▸ Problem to solve: Whenever a line of the records below contains the word "calculation", copy that line.

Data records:

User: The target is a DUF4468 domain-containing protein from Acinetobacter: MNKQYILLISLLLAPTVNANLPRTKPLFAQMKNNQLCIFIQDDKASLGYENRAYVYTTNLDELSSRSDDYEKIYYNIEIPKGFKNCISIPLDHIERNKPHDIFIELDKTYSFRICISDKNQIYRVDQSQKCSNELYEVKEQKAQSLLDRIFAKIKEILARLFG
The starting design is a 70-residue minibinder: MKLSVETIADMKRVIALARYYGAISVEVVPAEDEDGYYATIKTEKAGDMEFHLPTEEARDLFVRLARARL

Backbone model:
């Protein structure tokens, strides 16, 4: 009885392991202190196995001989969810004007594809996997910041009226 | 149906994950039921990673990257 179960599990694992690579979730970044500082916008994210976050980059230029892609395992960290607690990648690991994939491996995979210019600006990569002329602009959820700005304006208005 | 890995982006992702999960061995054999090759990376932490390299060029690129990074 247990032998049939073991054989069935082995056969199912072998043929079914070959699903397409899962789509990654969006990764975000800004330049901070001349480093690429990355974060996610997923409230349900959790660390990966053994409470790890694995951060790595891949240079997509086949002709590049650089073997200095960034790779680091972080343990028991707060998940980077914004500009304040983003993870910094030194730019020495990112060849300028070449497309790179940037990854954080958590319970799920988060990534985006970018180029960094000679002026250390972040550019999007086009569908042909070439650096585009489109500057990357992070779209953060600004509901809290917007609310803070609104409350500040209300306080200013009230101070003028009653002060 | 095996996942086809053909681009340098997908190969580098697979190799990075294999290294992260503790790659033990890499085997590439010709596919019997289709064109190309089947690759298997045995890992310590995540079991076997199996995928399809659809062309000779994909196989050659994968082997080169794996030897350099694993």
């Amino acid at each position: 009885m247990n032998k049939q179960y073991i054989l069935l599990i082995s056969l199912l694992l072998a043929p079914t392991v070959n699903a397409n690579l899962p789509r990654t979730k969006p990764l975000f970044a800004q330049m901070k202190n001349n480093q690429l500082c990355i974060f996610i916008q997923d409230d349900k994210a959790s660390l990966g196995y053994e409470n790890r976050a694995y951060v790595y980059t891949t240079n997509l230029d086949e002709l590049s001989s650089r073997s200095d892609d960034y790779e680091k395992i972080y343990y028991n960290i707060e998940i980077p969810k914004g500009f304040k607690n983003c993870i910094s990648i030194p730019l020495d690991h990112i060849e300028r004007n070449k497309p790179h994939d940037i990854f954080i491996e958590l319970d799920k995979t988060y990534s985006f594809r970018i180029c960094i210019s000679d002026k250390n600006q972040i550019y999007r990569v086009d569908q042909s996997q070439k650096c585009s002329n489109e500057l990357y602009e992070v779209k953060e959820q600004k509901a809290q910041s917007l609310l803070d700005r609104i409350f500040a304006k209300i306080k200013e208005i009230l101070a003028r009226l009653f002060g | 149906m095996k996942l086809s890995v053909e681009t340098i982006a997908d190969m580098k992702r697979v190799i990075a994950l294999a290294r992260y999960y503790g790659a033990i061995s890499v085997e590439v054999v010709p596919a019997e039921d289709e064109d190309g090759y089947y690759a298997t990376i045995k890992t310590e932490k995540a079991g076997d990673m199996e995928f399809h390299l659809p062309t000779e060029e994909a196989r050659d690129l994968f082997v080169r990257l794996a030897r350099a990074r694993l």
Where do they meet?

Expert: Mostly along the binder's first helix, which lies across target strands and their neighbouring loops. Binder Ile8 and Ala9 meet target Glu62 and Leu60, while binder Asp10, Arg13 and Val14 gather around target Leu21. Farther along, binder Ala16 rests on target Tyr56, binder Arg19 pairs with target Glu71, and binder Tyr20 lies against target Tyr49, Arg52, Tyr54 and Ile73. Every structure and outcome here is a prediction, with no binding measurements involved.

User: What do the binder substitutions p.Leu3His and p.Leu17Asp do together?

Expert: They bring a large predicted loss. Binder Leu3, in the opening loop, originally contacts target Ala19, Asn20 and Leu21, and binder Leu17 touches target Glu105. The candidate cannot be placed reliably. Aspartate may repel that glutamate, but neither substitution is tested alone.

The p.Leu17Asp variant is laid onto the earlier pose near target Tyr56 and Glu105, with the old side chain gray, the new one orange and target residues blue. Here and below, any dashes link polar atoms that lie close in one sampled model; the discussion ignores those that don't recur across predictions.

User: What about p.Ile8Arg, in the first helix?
--
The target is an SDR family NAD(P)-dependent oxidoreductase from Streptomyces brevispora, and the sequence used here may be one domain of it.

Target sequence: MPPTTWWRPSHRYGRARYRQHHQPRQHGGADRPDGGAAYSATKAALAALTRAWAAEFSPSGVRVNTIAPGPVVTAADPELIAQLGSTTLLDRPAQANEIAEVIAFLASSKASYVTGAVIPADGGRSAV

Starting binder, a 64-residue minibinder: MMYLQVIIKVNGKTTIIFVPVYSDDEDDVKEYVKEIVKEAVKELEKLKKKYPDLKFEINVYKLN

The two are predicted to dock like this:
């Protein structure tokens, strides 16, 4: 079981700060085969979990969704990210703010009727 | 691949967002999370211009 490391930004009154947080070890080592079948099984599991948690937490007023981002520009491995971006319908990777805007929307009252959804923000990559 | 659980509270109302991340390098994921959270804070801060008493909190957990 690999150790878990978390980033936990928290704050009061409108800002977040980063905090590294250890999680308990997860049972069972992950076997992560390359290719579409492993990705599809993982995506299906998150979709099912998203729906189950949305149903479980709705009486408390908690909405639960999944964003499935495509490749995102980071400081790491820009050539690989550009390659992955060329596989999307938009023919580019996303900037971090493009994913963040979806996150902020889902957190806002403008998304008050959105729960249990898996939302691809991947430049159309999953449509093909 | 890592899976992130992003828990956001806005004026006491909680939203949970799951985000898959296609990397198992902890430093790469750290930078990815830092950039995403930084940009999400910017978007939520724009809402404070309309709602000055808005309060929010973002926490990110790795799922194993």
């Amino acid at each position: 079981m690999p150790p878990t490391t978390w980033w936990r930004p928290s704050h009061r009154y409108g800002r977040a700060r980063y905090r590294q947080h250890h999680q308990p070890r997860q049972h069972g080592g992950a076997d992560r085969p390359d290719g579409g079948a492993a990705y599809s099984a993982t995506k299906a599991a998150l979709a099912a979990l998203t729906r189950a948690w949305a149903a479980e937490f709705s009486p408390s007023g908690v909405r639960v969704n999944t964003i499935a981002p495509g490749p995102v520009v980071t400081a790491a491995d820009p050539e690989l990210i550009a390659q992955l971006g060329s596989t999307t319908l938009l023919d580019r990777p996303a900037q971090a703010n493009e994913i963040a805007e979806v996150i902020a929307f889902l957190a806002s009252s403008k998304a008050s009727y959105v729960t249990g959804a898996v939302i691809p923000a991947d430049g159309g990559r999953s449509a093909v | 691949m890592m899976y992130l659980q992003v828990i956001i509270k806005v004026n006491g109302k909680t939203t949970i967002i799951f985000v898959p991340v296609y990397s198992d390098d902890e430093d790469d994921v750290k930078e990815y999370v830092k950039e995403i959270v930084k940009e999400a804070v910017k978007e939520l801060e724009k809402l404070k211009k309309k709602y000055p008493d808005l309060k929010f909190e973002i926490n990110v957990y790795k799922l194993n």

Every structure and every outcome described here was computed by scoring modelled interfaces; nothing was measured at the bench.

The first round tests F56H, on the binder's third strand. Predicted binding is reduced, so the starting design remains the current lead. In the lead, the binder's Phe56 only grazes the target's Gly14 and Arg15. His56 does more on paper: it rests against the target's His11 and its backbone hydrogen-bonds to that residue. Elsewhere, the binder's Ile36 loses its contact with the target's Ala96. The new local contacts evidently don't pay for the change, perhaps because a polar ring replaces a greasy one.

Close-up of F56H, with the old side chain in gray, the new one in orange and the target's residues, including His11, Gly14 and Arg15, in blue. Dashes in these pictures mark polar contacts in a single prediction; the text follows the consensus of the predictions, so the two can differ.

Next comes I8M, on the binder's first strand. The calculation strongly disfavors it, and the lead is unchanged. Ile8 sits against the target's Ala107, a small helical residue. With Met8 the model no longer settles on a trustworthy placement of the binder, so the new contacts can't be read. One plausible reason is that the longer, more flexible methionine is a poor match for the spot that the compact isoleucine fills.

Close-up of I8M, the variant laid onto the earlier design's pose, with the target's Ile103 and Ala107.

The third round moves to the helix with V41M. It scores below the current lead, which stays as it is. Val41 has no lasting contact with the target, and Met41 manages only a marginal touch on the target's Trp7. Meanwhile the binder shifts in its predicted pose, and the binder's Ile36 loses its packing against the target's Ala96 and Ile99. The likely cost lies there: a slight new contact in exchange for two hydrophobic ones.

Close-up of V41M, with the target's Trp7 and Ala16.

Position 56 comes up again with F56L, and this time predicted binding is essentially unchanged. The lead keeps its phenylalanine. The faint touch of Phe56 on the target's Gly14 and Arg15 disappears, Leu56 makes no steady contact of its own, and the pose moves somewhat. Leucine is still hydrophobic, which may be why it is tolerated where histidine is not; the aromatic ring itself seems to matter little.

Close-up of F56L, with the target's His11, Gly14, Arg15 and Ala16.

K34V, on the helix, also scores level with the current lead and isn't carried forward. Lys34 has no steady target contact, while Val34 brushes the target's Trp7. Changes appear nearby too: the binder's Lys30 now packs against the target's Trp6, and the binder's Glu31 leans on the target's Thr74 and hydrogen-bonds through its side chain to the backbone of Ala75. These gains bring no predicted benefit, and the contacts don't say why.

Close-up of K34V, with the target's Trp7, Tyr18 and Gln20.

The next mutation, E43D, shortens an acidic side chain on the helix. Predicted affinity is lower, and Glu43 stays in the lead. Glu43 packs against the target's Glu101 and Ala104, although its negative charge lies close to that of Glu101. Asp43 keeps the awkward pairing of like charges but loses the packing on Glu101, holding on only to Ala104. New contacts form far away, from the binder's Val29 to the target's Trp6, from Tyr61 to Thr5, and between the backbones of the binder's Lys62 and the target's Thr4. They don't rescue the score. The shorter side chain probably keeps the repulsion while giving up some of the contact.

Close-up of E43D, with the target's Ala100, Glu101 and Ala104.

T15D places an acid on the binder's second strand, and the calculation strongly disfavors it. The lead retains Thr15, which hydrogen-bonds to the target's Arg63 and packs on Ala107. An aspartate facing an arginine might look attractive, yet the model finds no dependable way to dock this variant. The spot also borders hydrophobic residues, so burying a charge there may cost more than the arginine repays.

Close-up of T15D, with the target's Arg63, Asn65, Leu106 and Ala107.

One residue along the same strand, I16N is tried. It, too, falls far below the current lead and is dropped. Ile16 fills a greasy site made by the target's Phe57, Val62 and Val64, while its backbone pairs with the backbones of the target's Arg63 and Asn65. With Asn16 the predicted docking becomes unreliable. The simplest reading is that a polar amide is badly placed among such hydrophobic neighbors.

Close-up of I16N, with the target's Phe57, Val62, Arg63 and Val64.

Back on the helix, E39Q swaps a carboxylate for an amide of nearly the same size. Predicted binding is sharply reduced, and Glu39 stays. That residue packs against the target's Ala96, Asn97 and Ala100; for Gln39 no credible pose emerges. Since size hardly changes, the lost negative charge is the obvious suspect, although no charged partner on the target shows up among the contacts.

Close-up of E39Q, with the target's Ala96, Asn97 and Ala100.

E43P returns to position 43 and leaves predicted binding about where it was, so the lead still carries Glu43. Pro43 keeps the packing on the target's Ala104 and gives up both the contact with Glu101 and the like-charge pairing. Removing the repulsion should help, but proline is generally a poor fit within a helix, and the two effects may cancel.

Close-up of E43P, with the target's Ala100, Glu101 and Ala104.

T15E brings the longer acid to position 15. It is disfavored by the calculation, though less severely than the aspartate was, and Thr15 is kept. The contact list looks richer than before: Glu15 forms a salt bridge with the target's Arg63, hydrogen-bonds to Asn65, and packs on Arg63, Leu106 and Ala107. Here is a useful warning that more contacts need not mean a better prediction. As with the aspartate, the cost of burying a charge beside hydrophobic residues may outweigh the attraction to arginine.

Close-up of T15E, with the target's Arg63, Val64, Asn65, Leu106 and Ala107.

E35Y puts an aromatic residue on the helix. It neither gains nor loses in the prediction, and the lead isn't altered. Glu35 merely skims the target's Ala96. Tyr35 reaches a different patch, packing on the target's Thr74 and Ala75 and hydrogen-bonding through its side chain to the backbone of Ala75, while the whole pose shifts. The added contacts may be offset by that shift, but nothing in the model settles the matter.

▸ Exercise output:
Next comes I8M, on the binder's first strand. The calculation strongly disfavors it, and the lead is unchanged. Ile8 sits against the target's Ala107, a small helical residue. With Met8 the model no longer settles on a trustworthy placement of the binder, so the new contacts can't be read. One plausible reason is that the longer, more flexible methionine is a poor match for the spot that the compact isoleucine fills.
T15D places an acid on the binder's second strand, and the calculation strongly disfavors it. The lead retains Thr15, which hydrogen-bonds to the target's Arg63 and packs on Ala107. An aspartate facing an arginine might look attractive, yet the model finds no dependable way to dock this variant. The spot also borders hydrophobic residues, so burying a charge there may cost more than the arginine repays.
T15E brings the longer acid to position 15. It is disfavored by the calculation, though less severely than the aspartate was, and Thr15 is kept. The contact list looks richer than before: Glu15 forms a salt bridge with the target's Arg63, hydrogen-bonds to Asn65, and packs on Arg63, Leu106 and Ala107. Here is a useful warning that more contacts need not mean a better prediction. As with the aspartate, the cost of burying a charge beside hydrophobic residues may outweigh the attraction to arginine.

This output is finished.